Rotary encoder speed control, is encoder turning fast? update the counter +10

Hi,

I have a rotary encoder library that I have downloaded from the internet, and the code for reading the rotary encoder works perfectly but there is something that I would like to add to the code to make it better, what I want to add is "speed control" for the encoder, so for example, if I spin the encoder fast, instead of updating the counter once every reading of the encoder changing position, I would increase the counter x2 faster, this way if I'm using the encoder to set a value between 0-1000 instead of rotating the encoder 1000 times to get to the 1000 val I would only need to spin for example 100 times if I spin it fast, if I would spin it slow it would only update the encoder like usual, once per step.

So I taught about checking if the (if) function that runs in a loop that is checking if the encoder is rotating is accomplished for 5 times at least (5 updates to the counter) in less then 250ms for example, it would update the counter by 5 every step. the numbers are not critical as I can adjust them if I find the encoder too sensitive to speed.

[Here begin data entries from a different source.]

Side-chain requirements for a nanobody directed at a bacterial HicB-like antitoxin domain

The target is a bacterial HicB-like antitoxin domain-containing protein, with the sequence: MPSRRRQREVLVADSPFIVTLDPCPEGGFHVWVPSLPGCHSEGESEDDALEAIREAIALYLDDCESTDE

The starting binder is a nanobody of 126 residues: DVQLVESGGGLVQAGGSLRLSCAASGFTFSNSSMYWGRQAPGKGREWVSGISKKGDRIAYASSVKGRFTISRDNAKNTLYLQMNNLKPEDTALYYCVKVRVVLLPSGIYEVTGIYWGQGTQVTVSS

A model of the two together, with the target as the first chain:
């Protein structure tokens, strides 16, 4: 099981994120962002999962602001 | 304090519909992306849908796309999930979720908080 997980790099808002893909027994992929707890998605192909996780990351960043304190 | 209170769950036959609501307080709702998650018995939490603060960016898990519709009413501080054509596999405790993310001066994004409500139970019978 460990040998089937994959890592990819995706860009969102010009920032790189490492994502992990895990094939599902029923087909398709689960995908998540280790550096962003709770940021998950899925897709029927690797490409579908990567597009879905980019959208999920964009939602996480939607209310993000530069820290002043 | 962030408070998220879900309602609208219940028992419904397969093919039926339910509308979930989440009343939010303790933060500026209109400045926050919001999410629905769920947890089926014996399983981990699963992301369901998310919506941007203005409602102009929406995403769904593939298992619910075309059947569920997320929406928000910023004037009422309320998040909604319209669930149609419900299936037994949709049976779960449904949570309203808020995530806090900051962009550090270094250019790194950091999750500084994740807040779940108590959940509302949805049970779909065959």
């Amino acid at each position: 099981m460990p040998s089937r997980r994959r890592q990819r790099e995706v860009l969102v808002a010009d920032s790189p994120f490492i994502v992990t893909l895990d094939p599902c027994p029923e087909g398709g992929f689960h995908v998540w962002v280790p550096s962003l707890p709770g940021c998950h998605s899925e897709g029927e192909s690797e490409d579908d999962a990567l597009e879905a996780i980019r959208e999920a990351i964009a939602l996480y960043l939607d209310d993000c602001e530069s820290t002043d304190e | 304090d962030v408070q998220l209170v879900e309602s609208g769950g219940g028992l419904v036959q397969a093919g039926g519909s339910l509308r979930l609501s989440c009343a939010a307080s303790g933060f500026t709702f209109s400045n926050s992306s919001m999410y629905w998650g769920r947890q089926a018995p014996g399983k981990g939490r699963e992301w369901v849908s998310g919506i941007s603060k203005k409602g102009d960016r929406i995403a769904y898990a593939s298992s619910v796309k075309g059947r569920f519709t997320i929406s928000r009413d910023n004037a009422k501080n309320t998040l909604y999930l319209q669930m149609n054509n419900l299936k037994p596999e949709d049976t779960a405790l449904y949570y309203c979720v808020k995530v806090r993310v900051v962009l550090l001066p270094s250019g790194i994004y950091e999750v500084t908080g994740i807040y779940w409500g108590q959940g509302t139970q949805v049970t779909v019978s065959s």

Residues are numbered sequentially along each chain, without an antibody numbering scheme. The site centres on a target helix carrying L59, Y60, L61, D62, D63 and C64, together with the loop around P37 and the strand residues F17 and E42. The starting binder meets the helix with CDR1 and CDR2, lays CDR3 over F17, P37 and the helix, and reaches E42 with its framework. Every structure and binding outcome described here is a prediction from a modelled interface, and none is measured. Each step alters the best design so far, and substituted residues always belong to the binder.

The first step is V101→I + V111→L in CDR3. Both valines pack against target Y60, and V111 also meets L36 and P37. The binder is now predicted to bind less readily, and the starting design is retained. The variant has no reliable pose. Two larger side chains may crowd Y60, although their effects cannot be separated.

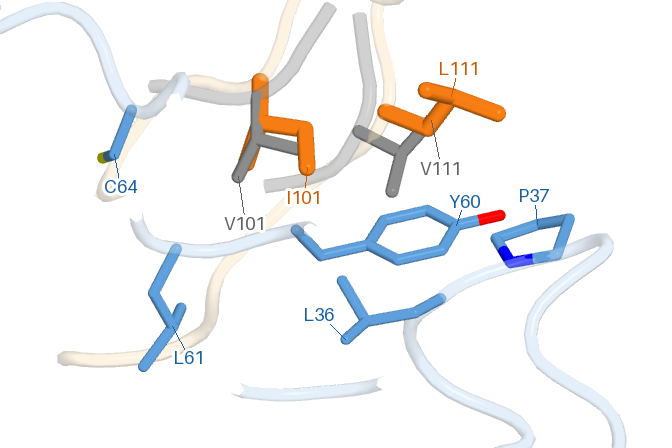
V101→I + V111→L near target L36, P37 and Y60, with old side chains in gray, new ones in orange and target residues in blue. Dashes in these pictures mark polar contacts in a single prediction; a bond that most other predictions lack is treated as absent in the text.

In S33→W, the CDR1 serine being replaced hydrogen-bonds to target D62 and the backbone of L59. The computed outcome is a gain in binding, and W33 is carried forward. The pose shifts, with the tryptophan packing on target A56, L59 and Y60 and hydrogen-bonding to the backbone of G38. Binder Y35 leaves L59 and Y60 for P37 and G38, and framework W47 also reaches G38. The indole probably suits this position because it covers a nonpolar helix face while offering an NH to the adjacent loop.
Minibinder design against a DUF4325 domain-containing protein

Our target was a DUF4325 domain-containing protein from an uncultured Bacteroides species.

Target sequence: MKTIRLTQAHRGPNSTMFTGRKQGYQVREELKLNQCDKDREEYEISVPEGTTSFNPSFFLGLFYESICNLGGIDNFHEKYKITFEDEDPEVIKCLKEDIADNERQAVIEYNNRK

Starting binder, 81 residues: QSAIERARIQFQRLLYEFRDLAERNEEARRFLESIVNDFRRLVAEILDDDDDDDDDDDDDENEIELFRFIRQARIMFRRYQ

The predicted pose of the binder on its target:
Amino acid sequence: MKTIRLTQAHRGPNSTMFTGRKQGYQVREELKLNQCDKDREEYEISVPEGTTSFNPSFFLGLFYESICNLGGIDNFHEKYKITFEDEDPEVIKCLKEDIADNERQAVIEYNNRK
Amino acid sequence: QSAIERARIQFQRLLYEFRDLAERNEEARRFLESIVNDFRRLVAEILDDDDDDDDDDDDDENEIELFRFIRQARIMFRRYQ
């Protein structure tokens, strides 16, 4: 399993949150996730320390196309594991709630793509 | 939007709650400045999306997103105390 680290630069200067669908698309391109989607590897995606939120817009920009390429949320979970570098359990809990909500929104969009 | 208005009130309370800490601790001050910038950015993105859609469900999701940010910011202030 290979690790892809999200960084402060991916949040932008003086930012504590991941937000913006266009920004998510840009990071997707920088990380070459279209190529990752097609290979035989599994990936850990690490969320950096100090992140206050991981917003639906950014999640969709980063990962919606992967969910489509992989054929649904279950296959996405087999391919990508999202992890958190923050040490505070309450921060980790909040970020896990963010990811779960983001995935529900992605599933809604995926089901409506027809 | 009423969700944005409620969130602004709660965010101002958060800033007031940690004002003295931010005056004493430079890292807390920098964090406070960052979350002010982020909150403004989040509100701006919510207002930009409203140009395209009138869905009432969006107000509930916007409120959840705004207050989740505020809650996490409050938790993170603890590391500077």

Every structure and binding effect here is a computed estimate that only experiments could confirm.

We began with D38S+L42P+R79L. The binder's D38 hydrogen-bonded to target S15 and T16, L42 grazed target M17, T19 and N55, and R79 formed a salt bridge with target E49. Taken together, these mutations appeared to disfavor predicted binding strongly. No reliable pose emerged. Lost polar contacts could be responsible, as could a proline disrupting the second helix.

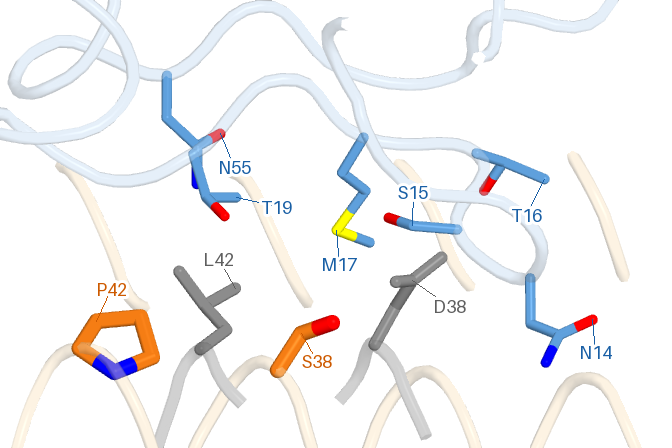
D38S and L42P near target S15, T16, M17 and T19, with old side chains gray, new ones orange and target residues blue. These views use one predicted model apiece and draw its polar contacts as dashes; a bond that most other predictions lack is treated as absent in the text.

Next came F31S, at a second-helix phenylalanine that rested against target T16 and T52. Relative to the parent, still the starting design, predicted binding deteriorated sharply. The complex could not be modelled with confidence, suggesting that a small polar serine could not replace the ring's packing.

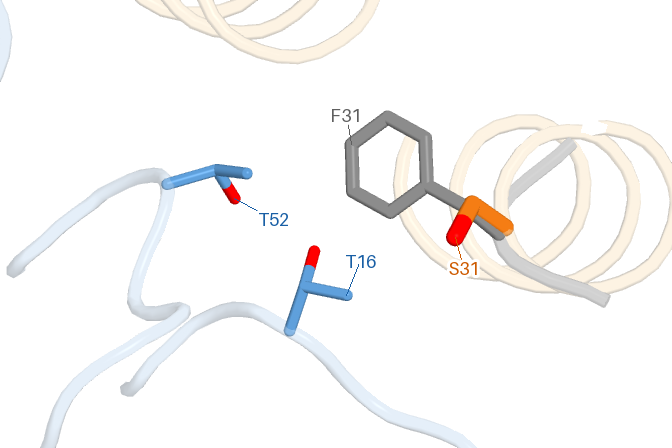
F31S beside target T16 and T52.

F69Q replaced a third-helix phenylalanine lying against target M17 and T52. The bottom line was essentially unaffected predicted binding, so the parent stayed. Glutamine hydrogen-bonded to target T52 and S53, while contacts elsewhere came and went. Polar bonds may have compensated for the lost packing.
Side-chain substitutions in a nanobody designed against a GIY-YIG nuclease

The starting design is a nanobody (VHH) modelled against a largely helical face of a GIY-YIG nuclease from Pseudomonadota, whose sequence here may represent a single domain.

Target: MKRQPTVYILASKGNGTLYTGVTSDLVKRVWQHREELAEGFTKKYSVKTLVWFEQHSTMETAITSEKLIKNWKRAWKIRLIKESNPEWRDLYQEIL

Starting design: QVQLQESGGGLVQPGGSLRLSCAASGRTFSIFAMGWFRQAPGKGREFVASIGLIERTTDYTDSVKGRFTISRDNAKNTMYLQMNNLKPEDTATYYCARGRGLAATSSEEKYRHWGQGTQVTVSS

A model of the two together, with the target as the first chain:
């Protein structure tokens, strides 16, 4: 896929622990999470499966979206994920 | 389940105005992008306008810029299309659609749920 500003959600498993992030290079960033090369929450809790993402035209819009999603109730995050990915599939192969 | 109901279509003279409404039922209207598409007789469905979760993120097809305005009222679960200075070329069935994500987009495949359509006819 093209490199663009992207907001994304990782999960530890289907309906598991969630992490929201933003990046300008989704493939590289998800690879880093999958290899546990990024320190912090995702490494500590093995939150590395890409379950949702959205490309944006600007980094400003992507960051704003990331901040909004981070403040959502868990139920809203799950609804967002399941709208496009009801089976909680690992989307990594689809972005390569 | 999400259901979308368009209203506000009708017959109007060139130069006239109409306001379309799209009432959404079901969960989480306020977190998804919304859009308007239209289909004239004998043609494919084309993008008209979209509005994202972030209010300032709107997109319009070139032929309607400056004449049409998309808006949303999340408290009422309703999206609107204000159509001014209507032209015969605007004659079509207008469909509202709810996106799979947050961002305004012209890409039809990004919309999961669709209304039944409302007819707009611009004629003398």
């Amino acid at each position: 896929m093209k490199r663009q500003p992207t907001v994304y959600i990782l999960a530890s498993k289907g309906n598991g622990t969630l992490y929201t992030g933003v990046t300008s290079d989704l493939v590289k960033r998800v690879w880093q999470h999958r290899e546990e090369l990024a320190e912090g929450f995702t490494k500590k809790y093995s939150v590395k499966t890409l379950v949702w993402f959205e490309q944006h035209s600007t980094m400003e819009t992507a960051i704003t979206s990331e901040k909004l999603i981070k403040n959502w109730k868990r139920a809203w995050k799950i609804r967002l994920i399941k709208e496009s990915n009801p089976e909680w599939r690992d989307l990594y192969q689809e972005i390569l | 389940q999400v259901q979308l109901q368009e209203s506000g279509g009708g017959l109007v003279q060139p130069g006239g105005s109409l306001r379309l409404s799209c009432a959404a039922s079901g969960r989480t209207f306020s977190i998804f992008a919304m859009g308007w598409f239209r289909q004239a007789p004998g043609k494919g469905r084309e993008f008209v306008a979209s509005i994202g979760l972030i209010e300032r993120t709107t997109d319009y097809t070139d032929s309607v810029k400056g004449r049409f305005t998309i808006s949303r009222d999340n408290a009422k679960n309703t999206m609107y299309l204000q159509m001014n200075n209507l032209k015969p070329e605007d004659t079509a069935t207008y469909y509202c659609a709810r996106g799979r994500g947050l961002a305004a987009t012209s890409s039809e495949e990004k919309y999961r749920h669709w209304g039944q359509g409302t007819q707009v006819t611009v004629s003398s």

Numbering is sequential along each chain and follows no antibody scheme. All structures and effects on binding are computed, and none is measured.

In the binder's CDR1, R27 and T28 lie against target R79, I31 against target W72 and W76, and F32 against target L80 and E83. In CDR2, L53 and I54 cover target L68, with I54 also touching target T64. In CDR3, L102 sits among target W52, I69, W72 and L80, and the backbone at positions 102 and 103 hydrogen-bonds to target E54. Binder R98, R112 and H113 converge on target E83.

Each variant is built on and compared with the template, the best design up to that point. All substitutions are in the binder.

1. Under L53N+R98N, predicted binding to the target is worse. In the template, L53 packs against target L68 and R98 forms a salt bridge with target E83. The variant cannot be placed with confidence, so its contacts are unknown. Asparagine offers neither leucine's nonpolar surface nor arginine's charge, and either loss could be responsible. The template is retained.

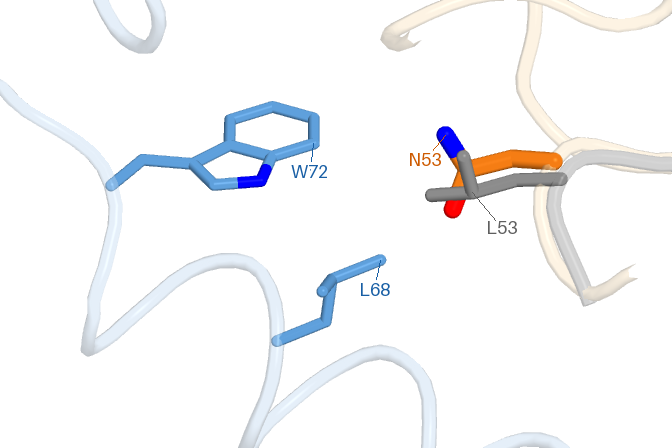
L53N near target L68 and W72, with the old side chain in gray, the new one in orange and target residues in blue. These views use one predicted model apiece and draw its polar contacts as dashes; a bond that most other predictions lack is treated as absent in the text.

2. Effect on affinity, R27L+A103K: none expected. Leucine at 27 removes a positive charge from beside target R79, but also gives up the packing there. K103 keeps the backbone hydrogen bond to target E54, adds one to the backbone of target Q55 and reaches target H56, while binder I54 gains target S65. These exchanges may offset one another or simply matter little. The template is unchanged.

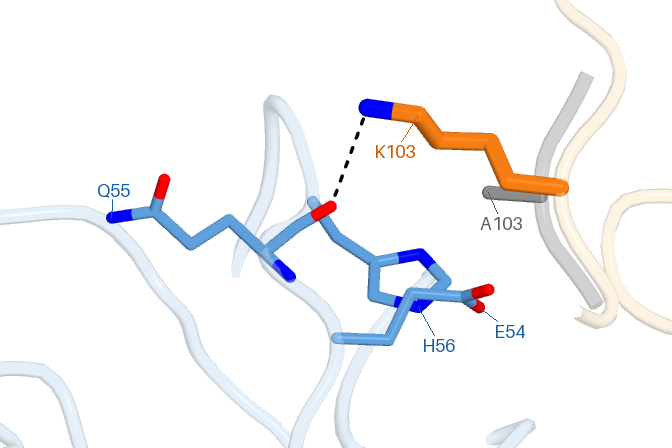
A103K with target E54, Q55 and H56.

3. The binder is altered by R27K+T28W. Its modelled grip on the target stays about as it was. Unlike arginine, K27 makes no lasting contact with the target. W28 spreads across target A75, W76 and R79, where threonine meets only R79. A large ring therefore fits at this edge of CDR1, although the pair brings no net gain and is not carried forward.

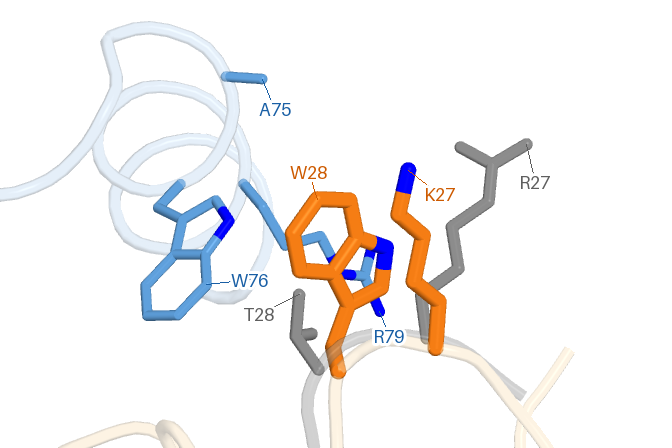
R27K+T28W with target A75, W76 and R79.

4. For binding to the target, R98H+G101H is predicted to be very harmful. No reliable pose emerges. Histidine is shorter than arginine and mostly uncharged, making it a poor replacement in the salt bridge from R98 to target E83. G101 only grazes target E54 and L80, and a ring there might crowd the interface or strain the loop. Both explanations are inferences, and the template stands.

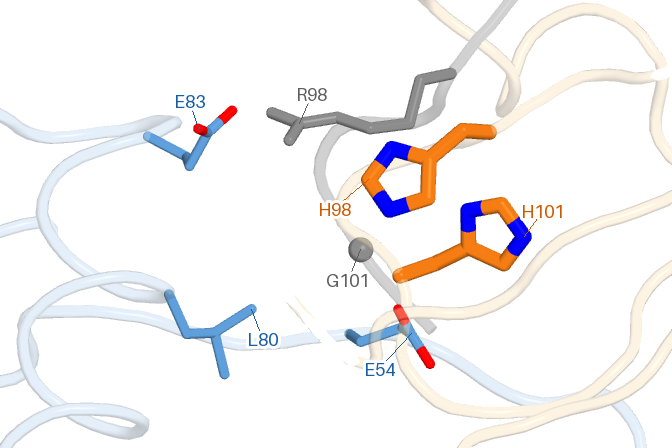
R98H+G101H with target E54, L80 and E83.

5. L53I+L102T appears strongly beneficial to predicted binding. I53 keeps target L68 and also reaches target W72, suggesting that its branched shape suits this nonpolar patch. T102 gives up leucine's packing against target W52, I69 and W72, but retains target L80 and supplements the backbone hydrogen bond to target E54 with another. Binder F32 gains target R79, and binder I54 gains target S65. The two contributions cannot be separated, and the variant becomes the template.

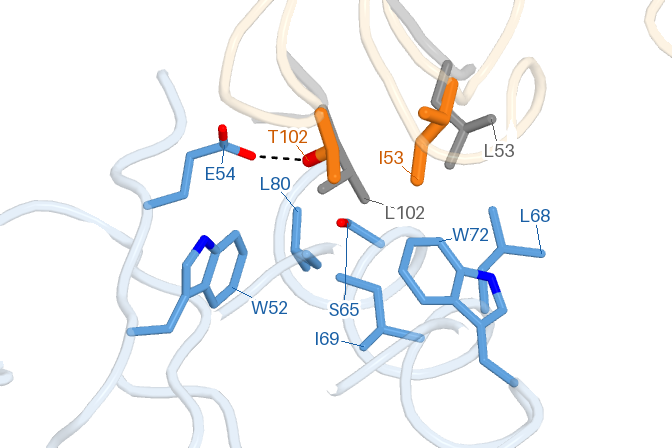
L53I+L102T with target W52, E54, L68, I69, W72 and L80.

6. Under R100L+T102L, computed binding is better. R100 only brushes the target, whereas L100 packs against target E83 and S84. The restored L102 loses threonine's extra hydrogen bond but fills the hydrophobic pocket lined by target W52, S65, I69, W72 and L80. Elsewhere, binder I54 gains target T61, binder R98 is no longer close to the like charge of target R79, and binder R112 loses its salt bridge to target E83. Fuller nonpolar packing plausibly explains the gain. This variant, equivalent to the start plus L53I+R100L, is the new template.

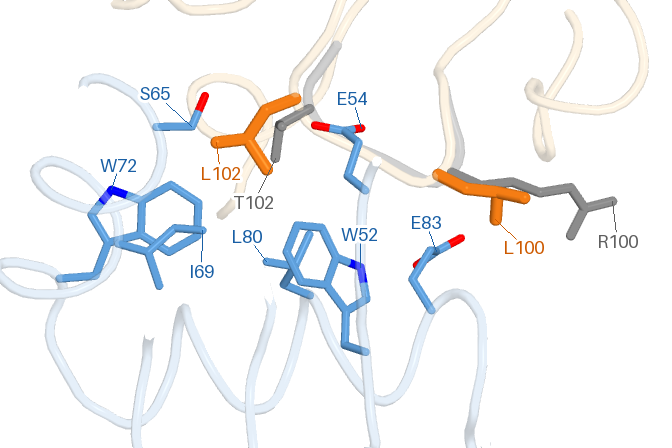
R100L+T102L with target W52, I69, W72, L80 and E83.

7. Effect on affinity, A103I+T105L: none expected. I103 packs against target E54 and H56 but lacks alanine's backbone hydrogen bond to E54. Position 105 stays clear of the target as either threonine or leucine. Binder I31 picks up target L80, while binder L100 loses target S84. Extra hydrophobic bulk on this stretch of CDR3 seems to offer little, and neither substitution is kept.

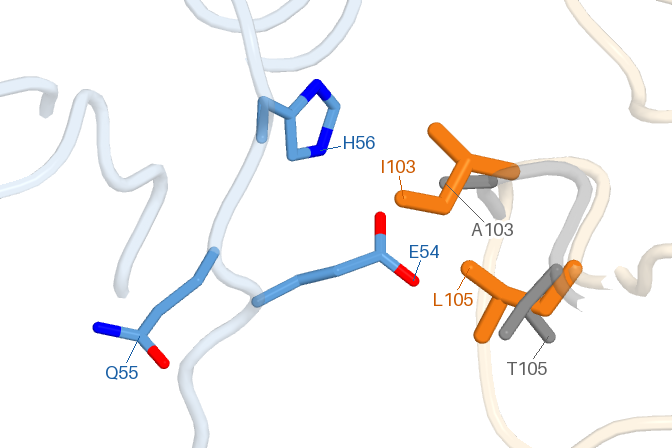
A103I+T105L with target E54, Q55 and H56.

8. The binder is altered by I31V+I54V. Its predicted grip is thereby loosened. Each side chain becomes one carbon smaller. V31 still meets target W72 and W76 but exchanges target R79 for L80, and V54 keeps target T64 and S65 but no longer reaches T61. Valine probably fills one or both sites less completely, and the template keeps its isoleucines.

My question is simple, How do I do this? I've tried various method like checking time elapsed and things like that, I also taught about maybe having a for loop and checking if the loop reached to 50 for example and the if statement accomplished for 5 time but I'm pretty new to arduino so I also had problems with that.

This is the code:

// Designed by ZeTeX -- for battery powered PSU -- 07/1/17 //

#include <Rotary.h>
Rotary rotary = Rotary(5, 6); // Connect Encoder To Pin 5, 6.

unsigned int counter;

void setup() {
  Serial.begin(57600);
  Serial.println("Start");
  pinMode(11, OUTPUT);
  }

  void loop() {
  unsigned char result = rotary.process();
  if (result == DIR_CW && counter < 255) { // Is the encoder rotating CW? if yes, counter ++
        counter++;
        Serial.println(counter);
  }
  //
    else if (result == DIR_CCW && counter > 0) { // Is the encoder rotating CCW? if yes, counter --
    counter--;
    Serial.println(counter);
  }
  //

   analogWrite(11, counter); // Output a voltage of the encoder reading
  }

This blog post from some time ago explains one way that you could do this:

marco_c:
This blog post from some time ago explains one way that you could do this:
Adaptive User Input with a Rotary Encoder – Arduino++

The Idea is nice but I'm having more of a problem of implementing it in the code, like measuring the time and things like that, the idea he does is basically what I taught of doing, but because I'm simply new to arduino I have never worked with measuring time and things like that so I just can't get it working.
I would like first to know how exactly can I measure the time between each pulse of the encoder (each (if) checking), how would you do such things? all I need to do is to check the time between each encoder pulse reading and if the time is smaller then 250ms for example this means I'm turning the encoder fast, so then I could just make the counter jump in 25 (25, 50, 75, 100..) or any other value like that.
the idea of doing it logarithmic is nice but really I only need to step it from 0-255 and not 0-20000.

"taught" is what a teacher did yesterday. "thought" is what my brain did yesterday (well I think it did).

Without knowing how your library works I cannot say how you can time the pulses from the encoder while using the library.

If you had your own Interrupt Service Routine (ISR) to detect the pulses it would be easy to get it to record the value of micros() for every pulse and if the difference between the value for the previous pulse and for the current pulse was less than X you could increment the counter by more the 1.

...R

'm having more of a problem of implementing it in the code

Well, you have a working library that you can use or look at how it works.

measure the time between each pulse of the encoder

... or measure number of encoder ticks in a time period

I only need to step it from 0-255 and not 0-20000

As per the blog article, the step size is highly tunable to what you need it to be.